Le duc Charles-Alexandre de Würtemberg mourut le 12 mars 1737. Le duc Charles-Eugène, son fils et successeur, né le 11 février 1728, ne commença à régner que le 3 février 1744. Il avait achevé son éducation à Berlin, sous les yeux de sa mère, Marie-Auguste, née princesse de Thurn et Taxis, et la médiation du roi de Prusse lui avait fait obtenir le décret impérial de sa majorité, daté du 7 janvier 1744. Le 5 février, Frédéric lui en fit la remise solennelle au château de Berlin, en présence de tous les princes. Ce fut le lendemain de ce jour que le jeune duc reçut du Roi le Miroir des princes, que nous donnons ici. Le<II> 8 février, il se rendit de Berlin à Potsdam, dîna chez le Roi, et partit immédiatement après pour le Würtemberg. Voyez t. III, p. 28.

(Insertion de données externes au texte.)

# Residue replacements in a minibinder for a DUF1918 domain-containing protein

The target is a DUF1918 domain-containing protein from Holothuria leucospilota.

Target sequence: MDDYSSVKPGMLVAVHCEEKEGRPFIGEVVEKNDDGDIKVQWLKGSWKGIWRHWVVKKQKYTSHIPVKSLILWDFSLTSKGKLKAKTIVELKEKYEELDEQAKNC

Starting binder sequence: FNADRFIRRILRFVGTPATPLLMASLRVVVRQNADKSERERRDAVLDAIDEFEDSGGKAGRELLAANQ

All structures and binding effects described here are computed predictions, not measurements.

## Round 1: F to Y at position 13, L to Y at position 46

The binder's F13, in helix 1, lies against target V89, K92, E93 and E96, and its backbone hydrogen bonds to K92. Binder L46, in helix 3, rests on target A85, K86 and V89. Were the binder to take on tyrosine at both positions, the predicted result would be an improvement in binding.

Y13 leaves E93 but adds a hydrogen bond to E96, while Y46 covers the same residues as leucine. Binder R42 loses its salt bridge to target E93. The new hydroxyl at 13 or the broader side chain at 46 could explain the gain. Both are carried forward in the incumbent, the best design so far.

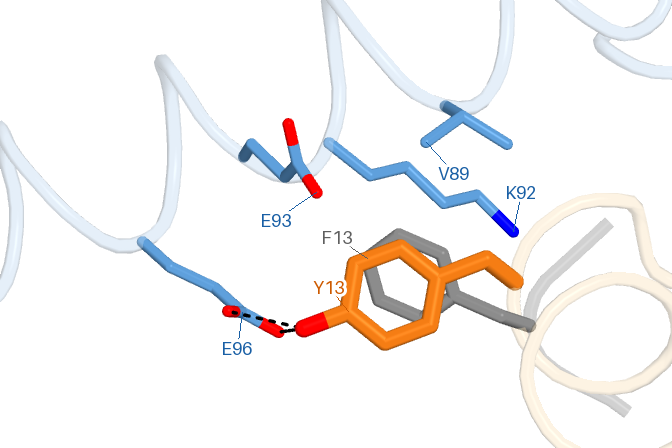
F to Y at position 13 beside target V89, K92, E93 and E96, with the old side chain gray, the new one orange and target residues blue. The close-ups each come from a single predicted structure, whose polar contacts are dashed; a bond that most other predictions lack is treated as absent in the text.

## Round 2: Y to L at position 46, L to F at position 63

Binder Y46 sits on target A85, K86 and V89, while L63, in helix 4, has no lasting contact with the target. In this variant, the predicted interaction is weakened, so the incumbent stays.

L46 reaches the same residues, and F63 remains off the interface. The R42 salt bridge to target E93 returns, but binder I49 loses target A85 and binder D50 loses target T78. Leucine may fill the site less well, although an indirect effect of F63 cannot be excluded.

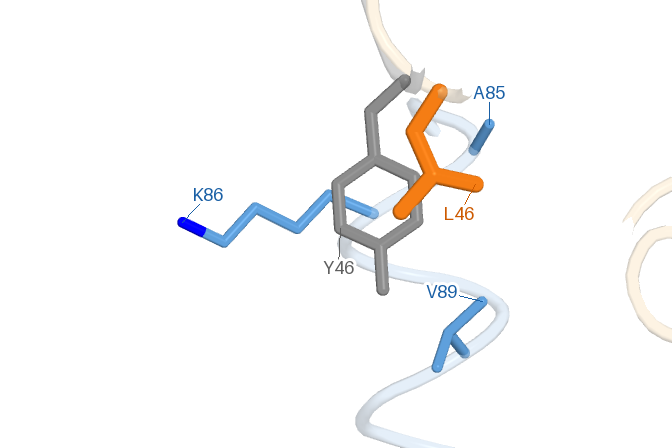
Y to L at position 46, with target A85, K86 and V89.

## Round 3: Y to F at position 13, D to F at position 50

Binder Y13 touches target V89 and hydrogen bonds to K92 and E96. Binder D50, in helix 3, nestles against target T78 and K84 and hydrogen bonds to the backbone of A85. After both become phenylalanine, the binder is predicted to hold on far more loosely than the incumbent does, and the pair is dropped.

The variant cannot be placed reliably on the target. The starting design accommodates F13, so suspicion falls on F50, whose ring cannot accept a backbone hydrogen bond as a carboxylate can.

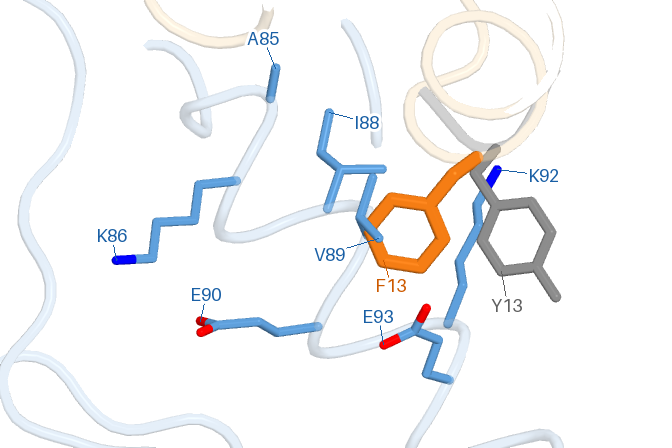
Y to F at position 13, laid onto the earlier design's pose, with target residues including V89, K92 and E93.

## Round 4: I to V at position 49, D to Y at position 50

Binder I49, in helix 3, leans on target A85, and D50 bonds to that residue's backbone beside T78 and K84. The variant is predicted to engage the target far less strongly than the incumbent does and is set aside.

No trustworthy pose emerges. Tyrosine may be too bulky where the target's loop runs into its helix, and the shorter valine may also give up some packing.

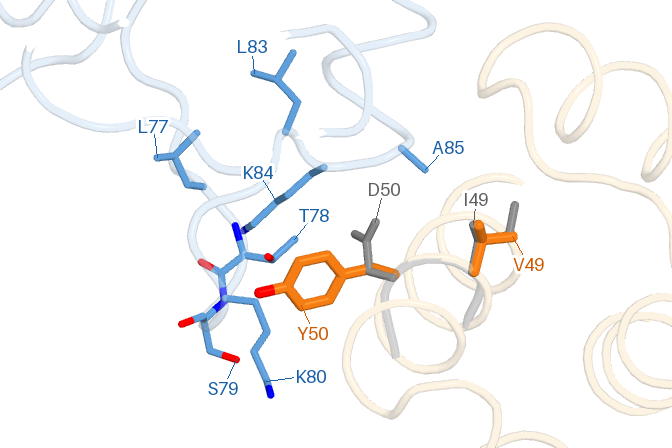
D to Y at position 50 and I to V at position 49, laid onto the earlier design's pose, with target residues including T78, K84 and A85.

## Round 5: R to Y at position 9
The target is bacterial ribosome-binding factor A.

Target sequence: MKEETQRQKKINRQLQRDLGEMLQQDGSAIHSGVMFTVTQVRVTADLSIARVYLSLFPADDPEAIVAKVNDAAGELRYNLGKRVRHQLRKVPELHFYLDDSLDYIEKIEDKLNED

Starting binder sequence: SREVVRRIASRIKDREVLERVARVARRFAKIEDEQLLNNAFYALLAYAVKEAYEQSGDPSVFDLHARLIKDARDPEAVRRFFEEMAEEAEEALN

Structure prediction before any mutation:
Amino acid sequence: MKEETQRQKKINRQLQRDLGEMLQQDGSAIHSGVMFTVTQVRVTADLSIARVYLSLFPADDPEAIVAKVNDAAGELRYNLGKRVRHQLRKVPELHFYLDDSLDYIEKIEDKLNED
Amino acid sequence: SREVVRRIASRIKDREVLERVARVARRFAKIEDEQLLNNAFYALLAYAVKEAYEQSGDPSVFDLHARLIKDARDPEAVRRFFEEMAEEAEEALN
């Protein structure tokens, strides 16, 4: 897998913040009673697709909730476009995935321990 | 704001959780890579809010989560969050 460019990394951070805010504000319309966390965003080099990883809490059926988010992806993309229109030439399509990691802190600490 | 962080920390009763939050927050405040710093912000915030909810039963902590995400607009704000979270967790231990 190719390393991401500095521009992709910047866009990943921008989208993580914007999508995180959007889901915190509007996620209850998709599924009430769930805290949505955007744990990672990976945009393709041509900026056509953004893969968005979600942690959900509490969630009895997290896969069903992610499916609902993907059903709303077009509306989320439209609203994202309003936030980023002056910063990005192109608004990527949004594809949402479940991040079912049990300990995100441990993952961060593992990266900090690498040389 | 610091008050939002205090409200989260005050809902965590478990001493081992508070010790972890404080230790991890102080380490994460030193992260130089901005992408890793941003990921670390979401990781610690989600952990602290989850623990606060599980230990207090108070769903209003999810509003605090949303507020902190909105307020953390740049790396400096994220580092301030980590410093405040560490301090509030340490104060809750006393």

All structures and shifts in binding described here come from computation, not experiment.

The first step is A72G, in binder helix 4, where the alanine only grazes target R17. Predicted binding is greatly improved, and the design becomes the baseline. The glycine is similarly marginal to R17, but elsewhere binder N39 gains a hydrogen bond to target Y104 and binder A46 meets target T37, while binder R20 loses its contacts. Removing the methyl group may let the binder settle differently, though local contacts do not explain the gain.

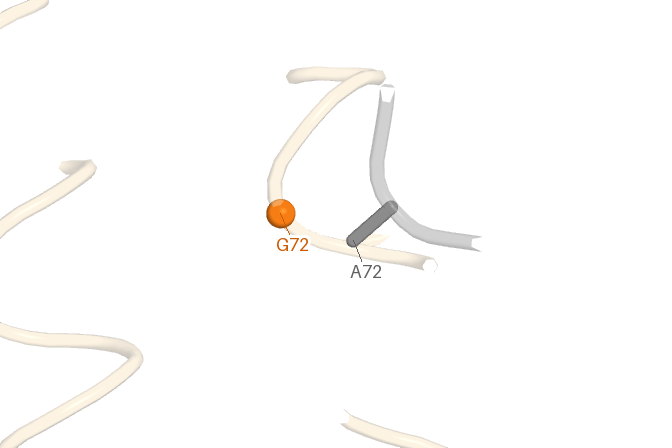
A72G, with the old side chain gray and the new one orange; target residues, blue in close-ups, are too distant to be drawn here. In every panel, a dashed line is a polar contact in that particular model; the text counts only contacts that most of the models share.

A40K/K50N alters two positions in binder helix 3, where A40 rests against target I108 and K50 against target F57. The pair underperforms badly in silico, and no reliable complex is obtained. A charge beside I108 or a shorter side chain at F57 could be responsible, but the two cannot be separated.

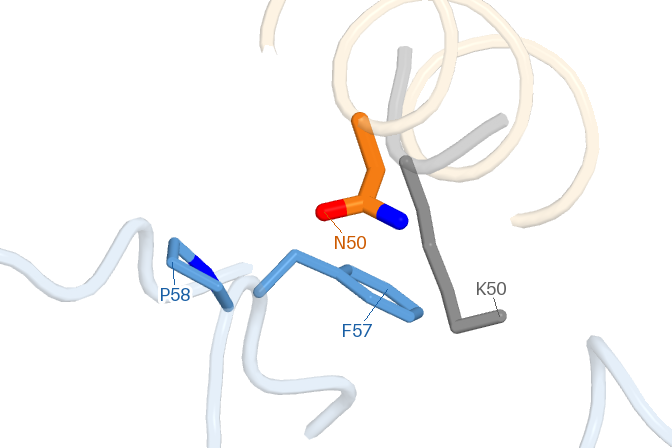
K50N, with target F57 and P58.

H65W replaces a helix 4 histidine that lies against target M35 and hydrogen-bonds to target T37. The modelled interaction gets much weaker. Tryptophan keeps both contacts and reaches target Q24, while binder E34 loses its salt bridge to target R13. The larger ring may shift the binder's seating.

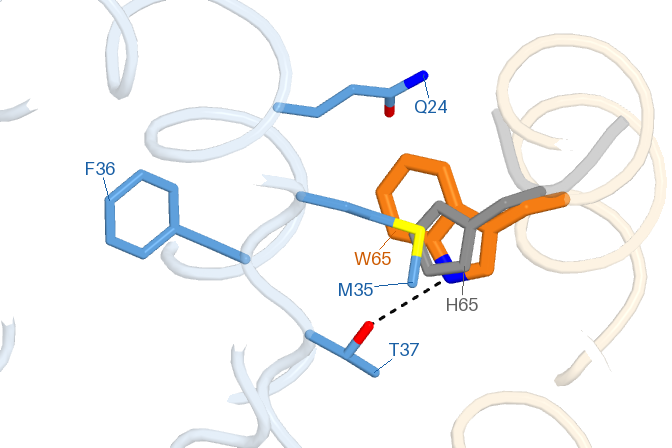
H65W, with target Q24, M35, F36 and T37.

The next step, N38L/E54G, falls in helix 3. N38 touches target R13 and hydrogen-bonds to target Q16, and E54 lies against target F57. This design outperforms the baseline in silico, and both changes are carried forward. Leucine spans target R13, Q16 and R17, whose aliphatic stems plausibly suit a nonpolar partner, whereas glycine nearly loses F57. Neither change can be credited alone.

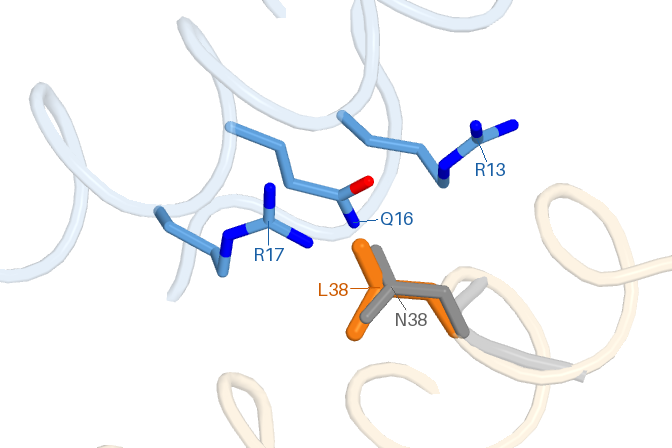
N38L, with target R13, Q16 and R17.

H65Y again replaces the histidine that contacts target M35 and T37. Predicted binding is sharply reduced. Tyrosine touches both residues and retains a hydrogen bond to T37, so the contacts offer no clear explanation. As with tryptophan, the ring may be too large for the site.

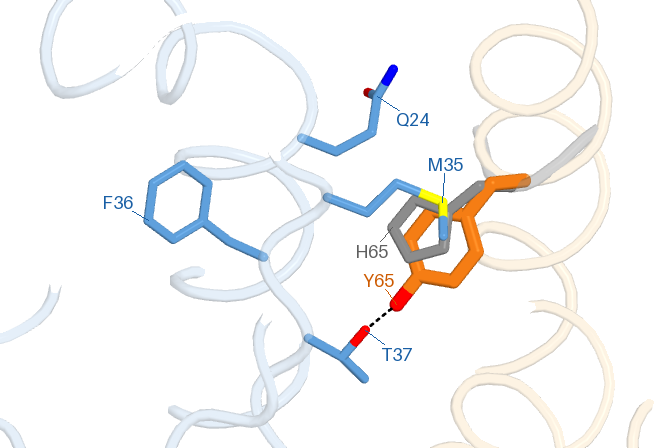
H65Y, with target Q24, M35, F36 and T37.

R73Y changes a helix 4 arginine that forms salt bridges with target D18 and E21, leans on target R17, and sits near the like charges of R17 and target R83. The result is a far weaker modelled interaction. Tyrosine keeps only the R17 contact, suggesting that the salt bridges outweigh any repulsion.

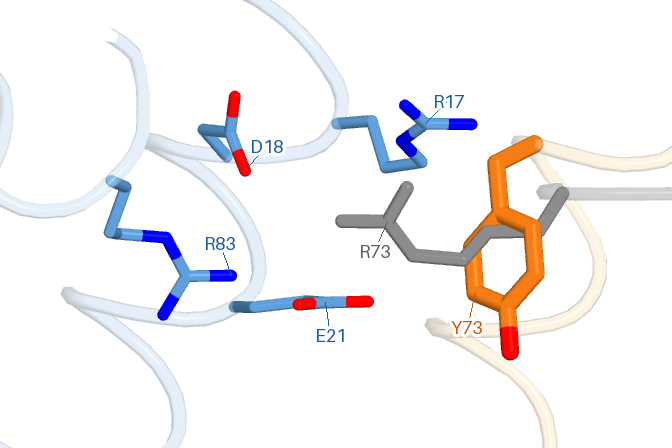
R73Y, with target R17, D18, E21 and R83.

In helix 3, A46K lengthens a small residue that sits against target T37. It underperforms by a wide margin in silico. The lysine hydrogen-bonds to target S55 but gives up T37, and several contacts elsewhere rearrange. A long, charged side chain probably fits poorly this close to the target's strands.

Le duc Charles épousa, le 26 septembre 1748, la princesse Élisabeth-Frédérique-Sophie de Baireuth, nièce de Frédéric le Grand. Pendant la guerre de sept ans, il combattit contre la Prusse, en qualité d'allié de l'Autriche et de la France. Il mourut le 23 octobre 1793. Voyez t. IV, p. 161; t. V, p. 10 et 261; t. VI, p. 251.

Nous avons suivi, pour le Miroir des princes, l'édition originale qui se trouve dans le Göttingisches Historisches Magazin von C. Meiners und L. T. Spittler. Hanovre, 1787, t. I, p. 683-689, sous le titre de : König Friedrichs des Grossen Regierungs-Instruction für den gegenwärtig regierenden Herrn Herzog Karl von Würtemberg. Mon. Febr. 1744.

II. DISSERTATION SUR LES RAISONS D'ÉTABLIR OU D'ABROGER LES LOIS.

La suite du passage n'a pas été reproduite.